- **Exercise objective**: Repeat exactly the lines of the records below, starting at the line containing "6. A35Y yields" and ending at the line containing "E18D among target". Leave the pictures out.

- **Task input**:
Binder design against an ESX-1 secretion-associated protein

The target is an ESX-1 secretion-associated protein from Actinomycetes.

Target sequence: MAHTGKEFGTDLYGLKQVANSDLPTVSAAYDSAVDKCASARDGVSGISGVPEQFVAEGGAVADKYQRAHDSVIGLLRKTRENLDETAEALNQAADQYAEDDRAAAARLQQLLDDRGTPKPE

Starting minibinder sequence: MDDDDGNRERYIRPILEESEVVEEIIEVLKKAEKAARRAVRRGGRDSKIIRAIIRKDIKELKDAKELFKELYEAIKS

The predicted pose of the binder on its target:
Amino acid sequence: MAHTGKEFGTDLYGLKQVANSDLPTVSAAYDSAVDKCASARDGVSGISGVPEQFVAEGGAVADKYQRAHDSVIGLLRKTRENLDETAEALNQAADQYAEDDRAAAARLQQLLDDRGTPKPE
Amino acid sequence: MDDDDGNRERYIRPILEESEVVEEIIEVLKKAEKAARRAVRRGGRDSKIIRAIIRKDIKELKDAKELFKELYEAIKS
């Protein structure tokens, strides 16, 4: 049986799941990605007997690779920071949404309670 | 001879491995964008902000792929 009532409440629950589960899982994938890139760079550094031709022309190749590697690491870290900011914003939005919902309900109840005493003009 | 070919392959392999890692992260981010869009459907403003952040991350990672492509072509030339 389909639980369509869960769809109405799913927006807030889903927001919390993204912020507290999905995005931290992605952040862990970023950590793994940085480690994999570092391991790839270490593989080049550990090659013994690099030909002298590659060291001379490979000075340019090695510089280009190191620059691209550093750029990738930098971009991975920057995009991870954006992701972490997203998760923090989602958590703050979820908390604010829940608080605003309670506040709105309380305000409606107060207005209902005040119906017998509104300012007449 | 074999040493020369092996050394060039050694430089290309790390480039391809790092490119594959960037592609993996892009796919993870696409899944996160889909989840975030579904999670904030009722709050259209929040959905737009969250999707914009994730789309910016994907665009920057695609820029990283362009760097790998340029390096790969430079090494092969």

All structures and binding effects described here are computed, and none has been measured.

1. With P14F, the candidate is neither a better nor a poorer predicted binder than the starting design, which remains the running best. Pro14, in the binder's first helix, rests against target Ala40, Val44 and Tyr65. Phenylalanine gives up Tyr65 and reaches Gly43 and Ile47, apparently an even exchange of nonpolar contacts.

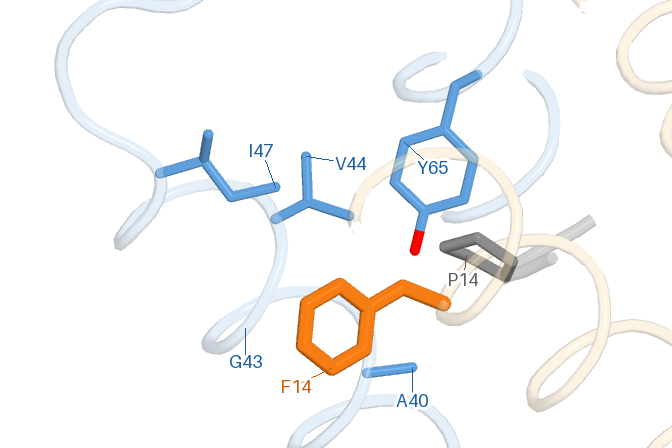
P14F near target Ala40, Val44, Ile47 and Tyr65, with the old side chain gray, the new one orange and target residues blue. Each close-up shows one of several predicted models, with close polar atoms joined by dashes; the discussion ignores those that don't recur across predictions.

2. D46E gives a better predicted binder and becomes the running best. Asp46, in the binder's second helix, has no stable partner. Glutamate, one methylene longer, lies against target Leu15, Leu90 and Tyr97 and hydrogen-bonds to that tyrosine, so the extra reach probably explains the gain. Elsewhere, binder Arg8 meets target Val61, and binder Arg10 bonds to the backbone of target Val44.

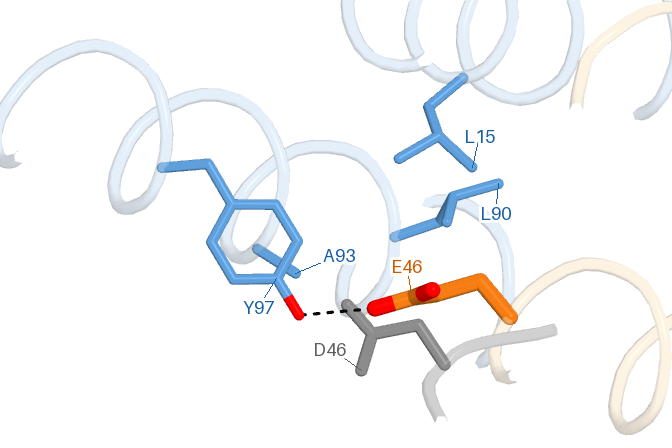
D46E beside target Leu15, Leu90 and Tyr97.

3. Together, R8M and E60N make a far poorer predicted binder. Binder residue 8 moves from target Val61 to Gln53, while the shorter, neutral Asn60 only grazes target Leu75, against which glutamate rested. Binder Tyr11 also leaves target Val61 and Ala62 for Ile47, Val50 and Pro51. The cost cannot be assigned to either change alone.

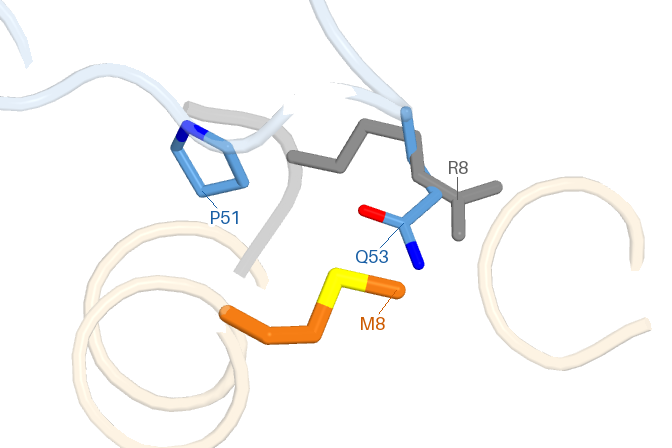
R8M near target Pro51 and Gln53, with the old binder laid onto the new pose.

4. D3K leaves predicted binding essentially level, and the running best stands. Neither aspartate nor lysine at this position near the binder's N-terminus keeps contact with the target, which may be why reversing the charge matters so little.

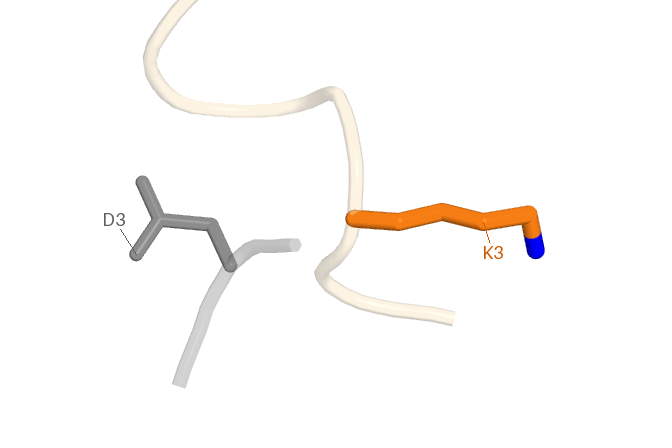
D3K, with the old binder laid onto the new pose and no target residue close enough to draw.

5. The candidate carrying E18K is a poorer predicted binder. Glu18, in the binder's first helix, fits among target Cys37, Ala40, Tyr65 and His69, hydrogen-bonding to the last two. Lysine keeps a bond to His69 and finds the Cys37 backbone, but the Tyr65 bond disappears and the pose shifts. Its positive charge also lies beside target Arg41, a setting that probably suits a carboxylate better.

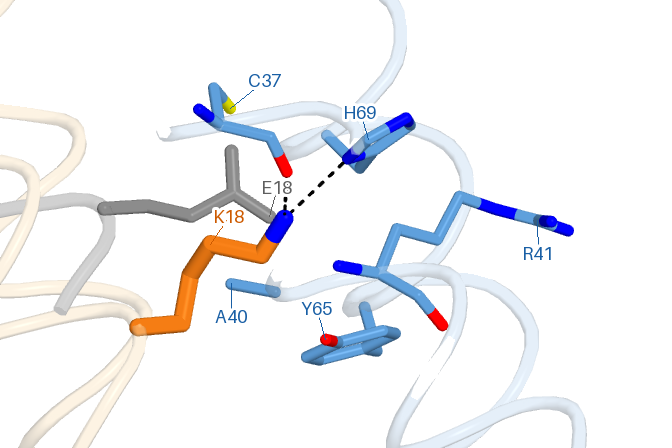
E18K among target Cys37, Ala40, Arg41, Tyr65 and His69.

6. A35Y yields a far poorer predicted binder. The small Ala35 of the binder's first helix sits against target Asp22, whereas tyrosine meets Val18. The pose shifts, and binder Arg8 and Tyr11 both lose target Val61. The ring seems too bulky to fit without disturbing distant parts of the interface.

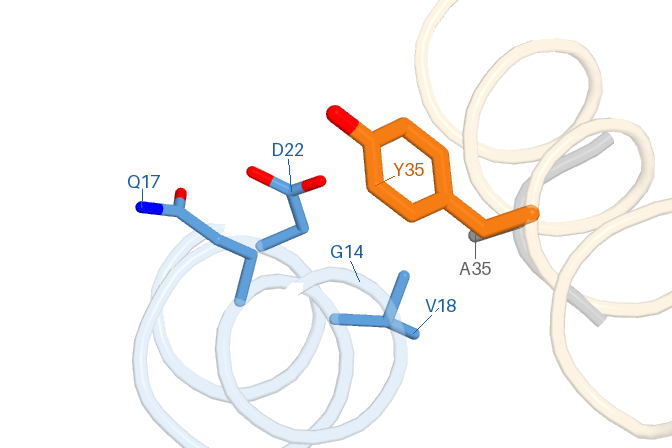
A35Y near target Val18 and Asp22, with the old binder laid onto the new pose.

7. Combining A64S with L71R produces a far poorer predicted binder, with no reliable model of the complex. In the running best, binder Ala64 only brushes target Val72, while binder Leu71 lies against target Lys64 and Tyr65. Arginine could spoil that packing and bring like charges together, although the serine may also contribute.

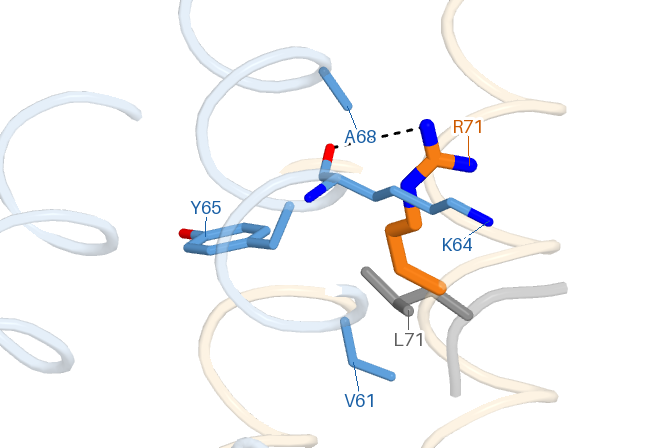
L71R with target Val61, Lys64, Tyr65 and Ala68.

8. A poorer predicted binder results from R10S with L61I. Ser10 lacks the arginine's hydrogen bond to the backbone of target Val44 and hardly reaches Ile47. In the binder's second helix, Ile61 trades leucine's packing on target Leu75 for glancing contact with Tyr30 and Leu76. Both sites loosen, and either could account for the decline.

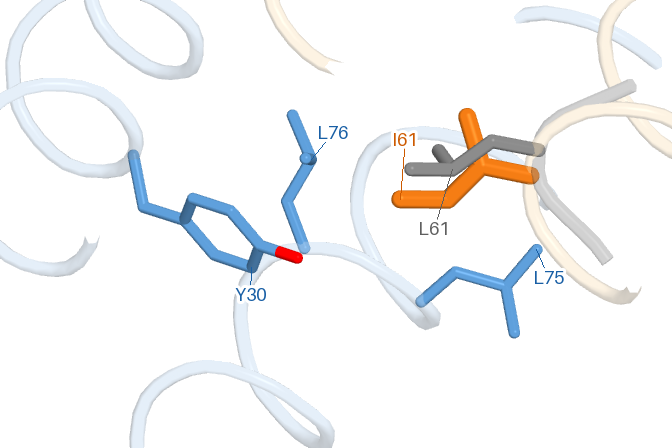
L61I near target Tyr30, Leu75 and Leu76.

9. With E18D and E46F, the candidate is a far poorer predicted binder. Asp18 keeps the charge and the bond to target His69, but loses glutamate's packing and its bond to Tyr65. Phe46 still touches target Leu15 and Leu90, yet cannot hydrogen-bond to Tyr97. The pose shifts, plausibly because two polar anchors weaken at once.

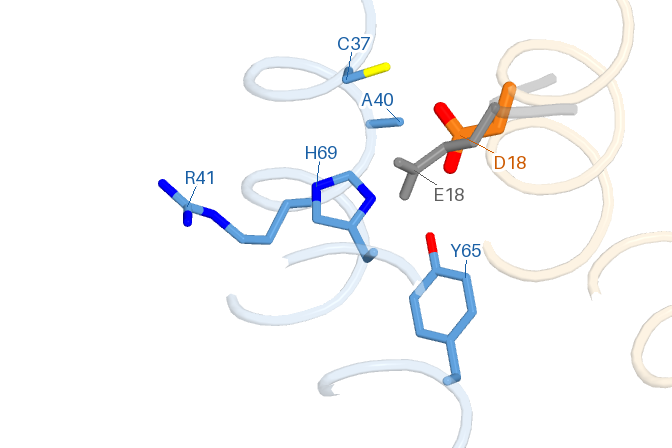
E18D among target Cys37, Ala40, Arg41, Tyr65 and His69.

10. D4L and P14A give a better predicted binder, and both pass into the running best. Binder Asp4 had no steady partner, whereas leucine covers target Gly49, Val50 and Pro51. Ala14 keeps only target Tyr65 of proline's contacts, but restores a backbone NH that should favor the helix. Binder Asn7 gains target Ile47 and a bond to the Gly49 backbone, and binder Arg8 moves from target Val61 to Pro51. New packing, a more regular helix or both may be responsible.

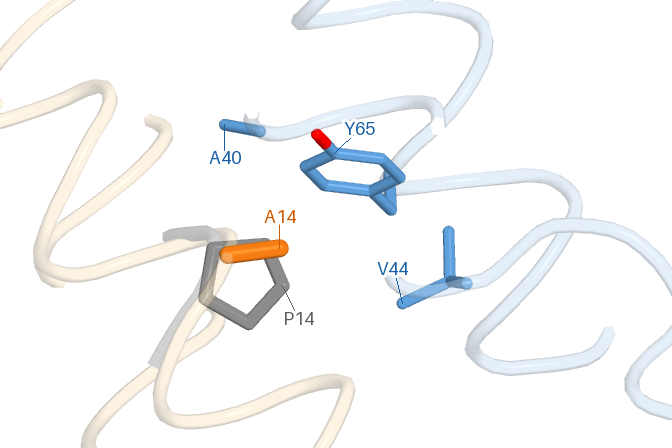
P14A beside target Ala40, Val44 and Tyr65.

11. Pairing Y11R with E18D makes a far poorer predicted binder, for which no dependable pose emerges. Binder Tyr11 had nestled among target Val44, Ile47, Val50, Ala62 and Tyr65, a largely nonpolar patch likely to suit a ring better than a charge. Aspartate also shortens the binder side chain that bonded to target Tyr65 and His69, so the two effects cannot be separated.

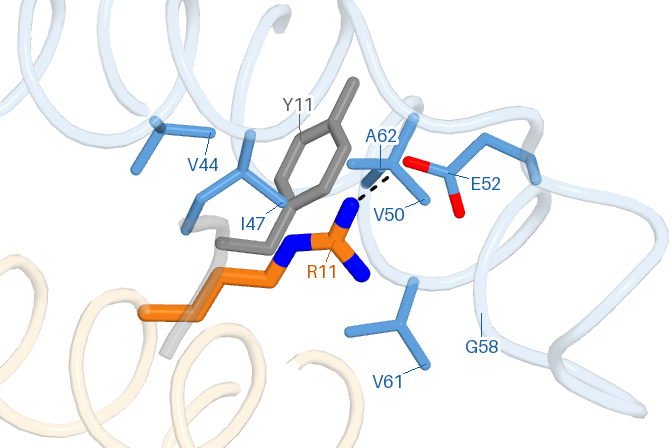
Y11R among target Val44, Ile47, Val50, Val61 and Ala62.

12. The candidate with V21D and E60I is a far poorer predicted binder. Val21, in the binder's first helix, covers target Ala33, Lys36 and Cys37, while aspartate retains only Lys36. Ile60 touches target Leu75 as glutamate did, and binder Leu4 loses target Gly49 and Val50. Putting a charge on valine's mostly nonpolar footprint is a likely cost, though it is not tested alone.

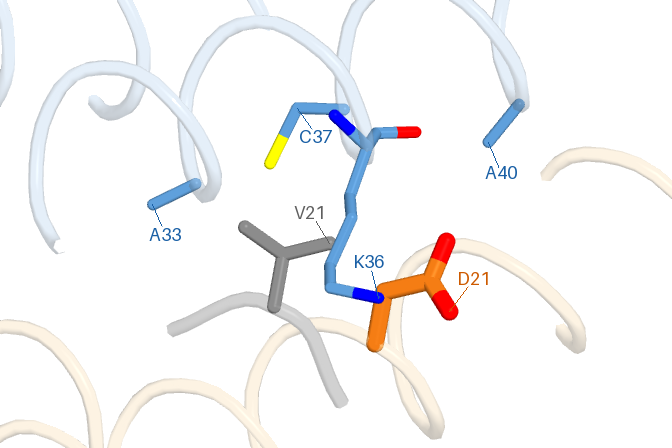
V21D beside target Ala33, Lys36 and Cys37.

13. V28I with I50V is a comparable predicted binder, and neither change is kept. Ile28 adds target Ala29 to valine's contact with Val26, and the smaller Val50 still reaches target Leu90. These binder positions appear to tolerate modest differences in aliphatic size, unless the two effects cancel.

- **Final answer**:
6. A35Y yields a far poorer predicted binder. The small Ala35 of the binder's first helix sits against target Asp22, whereas tyrosine meets Val18. The pose shifts, and binder Arg8 and Tyr11 both lose target Val61. The ring seems too bulky to fit without disturbing distant parts of the interface.

A35Y near target Val18 and Asp22, with the old binder laid onto the new pose.

7. Combining A64S with L71R produces a far poorer predicted binder, with no reliable model of the complex. In the running best, binder Ala64 only brushes target Val72, while binder Leu71 lies against target Lys64 and Tyr65. Arginine could spoil that packing and bring like charges together, although the serine may also contribute.

L71R with target Val61, Lys64, Tyr65 and Ala68.

8. A poorer predicted binder results from R10S with L61I. Ser10 lacks the arginine's hydrogen bond to the backbone of target Val44 and hardly reaches Ile47. In the binder's second helix, Ile61 trades leucine's packing on target Leu75 for glancing contact with Tyr30 and Leu76. Both sites loosen, and either could account for the decline.

L61I near target Tyr30, Leu75 and Leu76.

9. With E18D and E46F, the candidate is a far poorer predicted binder. Asp18 keeps the charge and the bond to target His69, but loses glutamate's packing and its bond to Tyr65. Phe46 still touches target Leu15 and Leu90, yet cannot hydrogen-bond to Tyr97. The pose shifts, plausibly because two polar anchors weaken at once.

E18D among target Cys37, Ala40, Arg41, Tyr65 and His69.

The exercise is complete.